A paralisação dos trabalhadores dos Correios, iniciada em uma quinta-feira recente do mês de setembro de 2026, tem gerado forte impacto no fluxo de entregas em todo o país, deixando consumidores e pequenos lojistas sem previsões exatas para o recebimento de mercadorias. Relatos colhidos apontam objetos com prazos vencidos, ausência de atualizações no sistema de rastreamento e dificuldades crescentes na obtenção de reembolso para fretes atrasados.
Entre os afetados está a jovem Mariana Greco Mantovani, responsável por um comércio virtual de importação e venda de itens colecionáveis e bonecas. Ela relatou estar com caixas retidas desde o início do período de paralisação, contendo encomendas destinadas a diversos clientes, o que gera o risco de ficar com mercadorias estagnadas e acumular prejuízos financeiros.
Enquanto para entregas internas no território nacional os lojistas ainda conseguem recomendar o uso de transportadoras alternativas aos compradores, o mesmo não ocorre com produtos vindos do exterior. Nessas situações de importação, a dependência da rede postal estatal é total, tornando inviável contornar o problema gerado pela greve.
Plataformas de defesa do consumidor e registros em órgãos de atendimento também têm contabilizado um aumento expressivo nas reclamações. Clientes de diferentes localidades relatam que mercadorias pagas com fretes expressos, como o serviço Sedex, encontram-se paradas em agências locais mesmo após o término dos prazos limites de entrega estipulados.

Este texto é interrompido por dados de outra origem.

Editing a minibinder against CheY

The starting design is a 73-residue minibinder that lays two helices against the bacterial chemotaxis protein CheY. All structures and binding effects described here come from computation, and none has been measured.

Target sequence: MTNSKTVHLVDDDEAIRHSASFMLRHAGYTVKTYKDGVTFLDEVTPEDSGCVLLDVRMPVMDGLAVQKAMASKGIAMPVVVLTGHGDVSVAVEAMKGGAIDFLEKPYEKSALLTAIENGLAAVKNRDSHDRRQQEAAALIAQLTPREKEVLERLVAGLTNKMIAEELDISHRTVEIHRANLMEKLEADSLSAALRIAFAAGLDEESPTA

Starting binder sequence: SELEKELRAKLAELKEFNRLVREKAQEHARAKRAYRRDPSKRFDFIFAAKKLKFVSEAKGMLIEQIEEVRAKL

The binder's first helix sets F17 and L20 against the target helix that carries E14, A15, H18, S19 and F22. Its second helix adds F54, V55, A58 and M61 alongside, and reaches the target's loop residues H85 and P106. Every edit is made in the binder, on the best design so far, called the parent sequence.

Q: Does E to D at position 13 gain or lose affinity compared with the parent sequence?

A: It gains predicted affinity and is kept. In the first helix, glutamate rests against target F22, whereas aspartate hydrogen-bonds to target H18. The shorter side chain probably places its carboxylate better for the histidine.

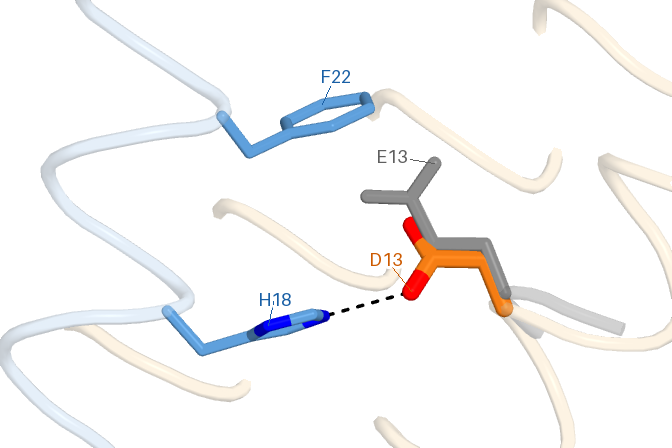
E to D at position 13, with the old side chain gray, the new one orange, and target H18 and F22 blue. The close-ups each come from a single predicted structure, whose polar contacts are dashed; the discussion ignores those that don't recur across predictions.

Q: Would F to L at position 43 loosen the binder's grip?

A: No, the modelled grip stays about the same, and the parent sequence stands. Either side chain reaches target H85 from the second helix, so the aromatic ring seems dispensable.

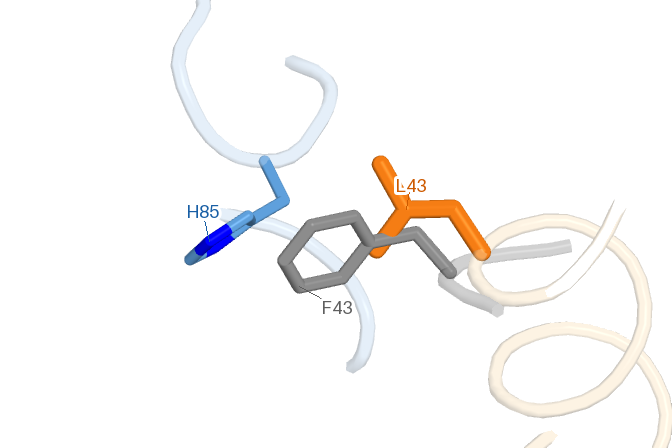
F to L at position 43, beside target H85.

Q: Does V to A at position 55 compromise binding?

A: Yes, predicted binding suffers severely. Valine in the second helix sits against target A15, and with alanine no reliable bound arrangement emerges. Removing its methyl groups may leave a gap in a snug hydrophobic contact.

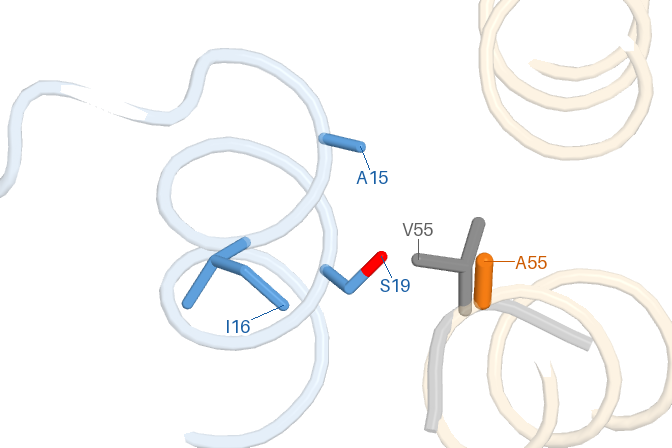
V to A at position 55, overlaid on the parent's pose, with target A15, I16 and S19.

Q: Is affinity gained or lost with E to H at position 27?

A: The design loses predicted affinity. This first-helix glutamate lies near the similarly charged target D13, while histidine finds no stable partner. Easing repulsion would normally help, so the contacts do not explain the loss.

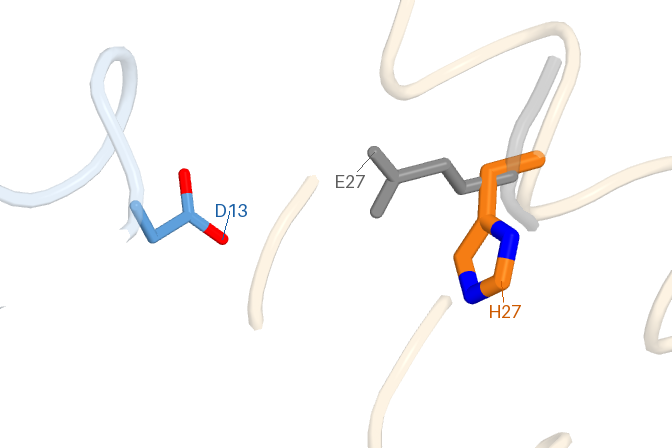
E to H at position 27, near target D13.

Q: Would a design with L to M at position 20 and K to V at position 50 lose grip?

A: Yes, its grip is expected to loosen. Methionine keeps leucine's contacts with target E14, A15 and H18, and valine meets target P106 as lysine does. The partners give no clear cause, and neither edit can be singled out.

Em resposta à crise operacional, os Correios informaram que vem aplicando um Plano de Continuidade de Negócios, remanejando cargas postais conforme a urgência para tentar assegurar o tratamento e a distribuição dos objetos. A estatal também mobilizou equipes administrativas para atuar no apoio operacional e realizar mutirões de entrega, mantendo as agências com atendimento aberto ao público.
A paralisação ocorre em um momento financeiramente sensível para a companhia estatal, que recentemente buscou alternativas junto ao governo federal e ao mercado financeiro para viabilizar novas linhas de crédito e dar andamento ao seu plano de reestruturação econômica. Apesar de reconhecer o direito legítimo de greve da categoria, a administração monitora de cerca os impactos logísticos para tentar mitigar os prejuízos aos consumidores.